═══ Entries supplied ═══

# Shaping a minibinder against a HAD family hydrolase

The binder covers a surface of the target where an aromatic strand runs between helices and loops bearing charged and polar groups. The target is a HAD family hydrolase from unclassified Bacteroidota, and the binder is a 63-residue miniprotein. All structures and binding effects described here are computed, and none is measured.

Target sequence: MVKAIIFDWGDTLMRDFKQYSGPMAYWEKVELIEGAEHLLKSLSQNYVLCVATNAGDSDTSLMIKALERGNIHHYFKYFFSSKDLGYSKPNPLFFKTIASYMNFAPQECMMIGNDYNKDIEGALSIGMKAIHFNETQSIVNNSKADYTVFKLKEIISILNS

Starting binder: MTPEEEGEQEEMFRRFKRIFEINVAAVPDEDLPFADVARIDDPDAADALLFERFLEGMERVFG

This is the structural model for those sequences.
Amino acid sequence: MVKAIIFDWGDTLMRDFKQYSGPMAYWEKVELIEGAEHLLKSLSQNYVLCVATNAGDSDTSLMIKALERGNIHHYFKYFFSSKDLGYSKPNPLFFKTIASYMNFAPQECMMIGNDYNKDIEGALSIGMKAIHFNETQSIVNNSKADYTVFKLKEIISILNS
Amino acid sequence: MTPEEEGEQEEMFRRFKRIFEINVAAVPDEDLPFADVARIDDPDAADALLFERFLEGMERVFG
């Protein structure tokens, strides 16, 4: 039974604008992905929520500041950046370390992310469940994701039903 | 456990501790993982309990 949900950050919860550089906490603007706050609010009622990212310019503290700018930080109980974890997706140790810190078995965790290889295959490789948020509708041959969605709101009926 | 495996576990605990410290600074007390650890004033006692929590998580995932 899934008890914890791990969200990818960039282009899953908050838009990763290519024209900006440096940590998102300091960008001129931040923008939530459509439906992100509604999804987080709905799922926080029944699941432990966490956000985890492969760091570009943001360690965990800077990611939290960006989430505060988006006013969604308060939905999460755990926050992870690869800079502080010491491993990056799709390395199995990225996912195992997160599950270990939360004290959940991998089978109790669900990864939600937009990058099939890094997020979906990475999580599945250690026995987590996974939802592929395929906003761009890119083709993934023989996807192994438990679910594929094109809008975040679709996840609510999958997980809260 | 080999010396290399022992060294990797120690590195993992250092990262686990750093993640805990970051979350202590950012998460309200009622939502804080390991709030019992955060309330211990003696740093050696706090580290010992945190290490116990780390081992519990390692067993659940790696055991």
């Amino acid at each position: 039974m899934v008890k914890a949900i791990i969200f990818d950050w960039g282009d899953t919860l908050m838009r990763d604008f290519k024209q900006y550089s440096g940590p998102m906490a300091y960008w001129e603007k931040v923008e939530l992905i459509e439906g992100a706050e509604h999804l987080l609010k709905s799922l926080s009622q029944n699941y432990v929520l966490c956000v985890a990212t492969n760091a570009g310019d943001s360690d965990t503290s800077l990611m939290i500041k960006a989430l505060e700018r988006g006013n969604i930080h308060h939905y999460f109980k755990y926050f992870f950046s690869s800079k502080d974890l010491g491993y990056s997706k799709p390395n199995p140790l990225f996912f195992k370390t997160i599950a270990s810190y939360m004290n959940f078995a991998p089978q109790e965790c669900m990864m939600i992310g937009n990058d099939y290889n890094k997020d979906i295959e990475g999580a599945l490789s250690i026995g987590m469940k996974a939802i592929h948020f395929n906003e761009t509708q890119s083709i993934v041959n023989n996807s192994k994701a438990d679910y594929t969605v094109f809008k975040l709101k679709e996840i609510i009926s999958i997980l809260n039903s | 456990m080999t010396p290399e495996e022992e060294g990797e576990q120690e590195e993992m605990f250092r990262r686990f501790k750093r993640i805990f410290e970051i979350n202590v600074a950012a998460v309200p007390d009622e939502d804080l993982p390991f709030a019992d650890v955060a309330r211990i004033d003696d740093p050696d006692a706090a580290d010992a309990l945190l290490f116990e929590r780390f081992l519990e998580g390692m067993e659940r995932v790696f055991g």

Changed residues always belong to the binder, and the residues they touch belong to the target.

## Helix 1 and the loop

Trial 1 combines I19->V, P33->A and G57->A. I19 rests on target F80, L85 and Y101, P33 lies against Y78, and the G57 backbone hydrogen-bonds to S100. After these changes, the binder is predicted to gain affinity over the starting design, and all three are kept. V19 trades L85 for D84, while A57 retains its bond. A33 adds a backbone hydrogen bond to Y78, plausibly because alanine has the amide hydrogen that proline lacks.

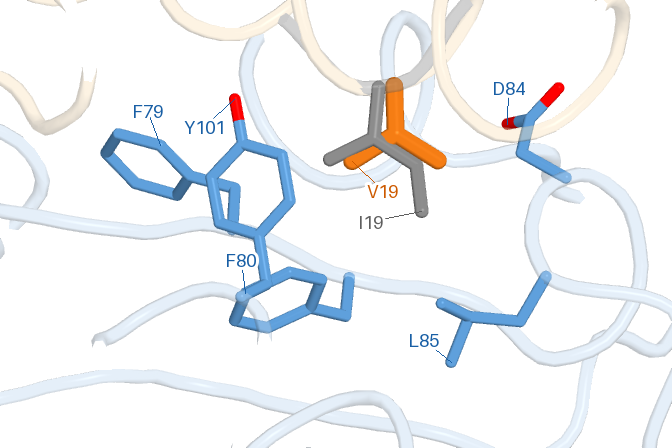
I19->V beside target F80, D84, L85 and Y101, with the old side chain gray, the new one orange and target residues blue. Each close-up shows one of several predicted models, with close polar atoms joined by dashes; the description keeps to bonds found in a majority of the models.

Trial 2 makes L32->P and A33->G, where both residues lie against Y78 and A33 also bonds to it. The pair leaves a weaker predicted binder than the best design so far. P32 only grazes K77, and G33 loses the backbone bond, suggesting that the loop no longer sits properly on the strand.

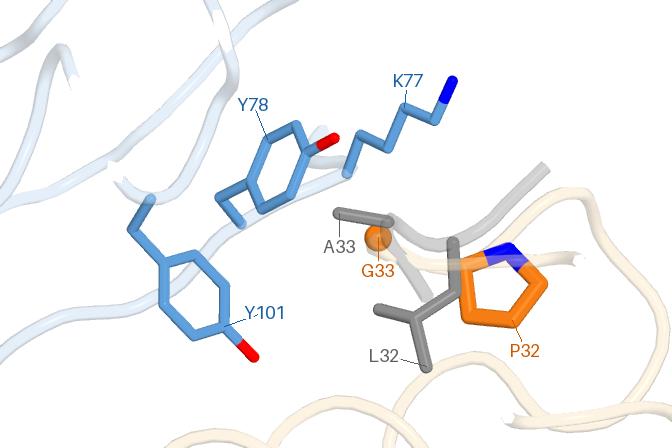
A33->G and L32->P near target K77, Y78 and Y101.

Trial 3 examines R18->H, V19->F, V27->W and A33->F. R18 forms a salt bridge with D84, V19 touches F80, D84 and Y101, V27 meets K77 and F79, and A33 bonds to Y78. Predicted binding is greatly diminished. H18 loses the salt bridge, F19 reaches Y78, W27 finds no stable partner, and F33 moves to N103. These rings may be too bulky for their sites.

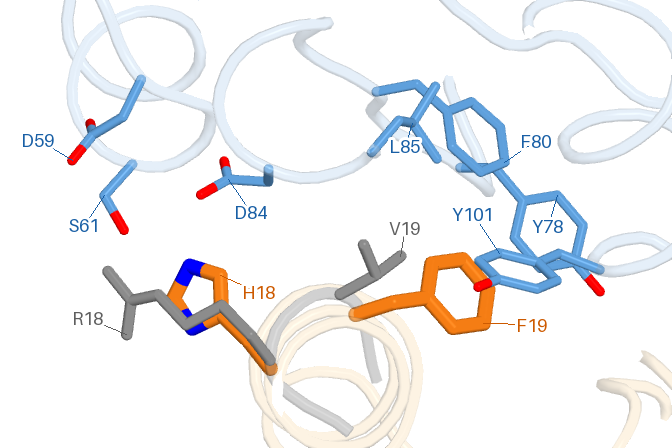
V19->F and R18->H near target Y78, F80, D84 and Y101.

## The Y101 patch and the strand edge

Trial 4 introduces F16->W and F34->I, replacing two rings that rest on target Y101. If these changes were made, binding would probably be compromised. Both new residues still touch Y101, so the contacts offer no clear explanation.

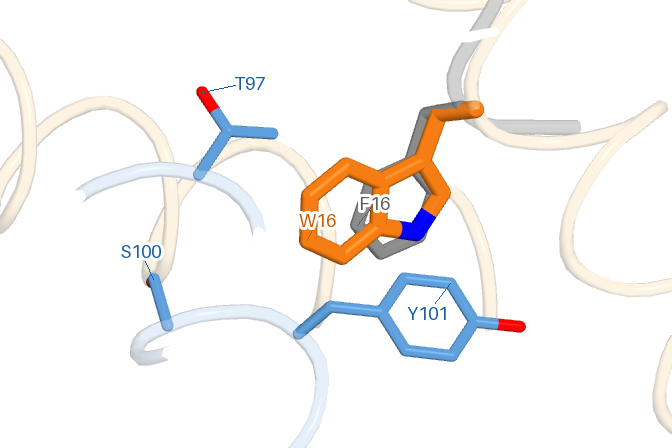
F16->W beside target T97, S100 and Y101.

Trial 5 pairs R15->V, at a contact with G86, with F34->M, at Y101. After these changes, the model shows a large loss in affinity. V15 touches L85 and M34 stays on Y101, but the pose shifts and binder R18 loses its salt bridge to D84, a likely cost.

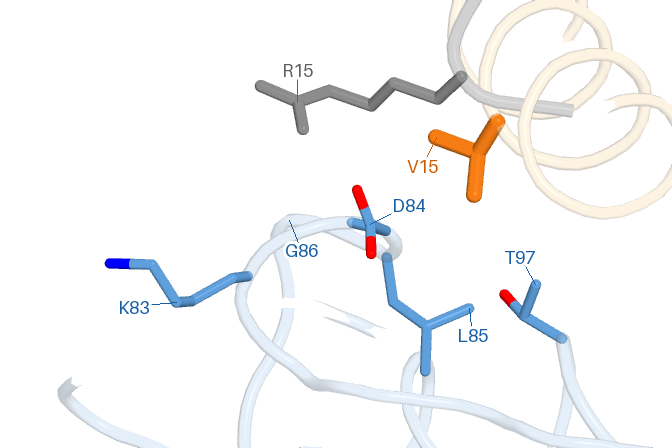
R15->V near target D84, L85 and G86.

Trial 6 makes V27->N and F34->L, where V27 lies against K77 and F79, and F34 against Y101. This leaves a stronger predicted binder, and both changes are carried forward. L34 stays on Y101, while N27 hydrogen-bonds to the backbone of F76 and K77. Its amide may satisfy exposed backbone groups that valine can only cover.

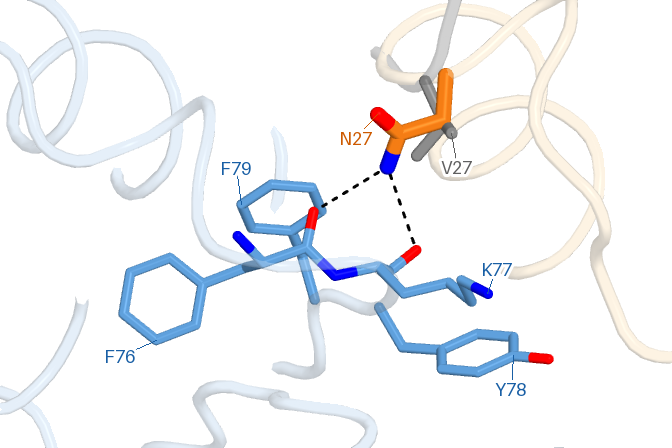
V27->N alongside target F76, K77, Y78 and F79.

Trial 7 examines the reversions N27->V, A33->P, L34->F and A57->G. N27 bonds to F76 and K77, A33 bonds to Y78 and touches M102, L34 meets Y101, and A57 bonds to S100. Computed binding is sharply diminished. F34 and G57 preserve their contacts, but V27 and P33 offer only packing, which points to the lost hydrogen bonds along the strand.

═══

* How to complete this task: Work out the number of lines above that include the string "their" and write only that number.

* Result: 2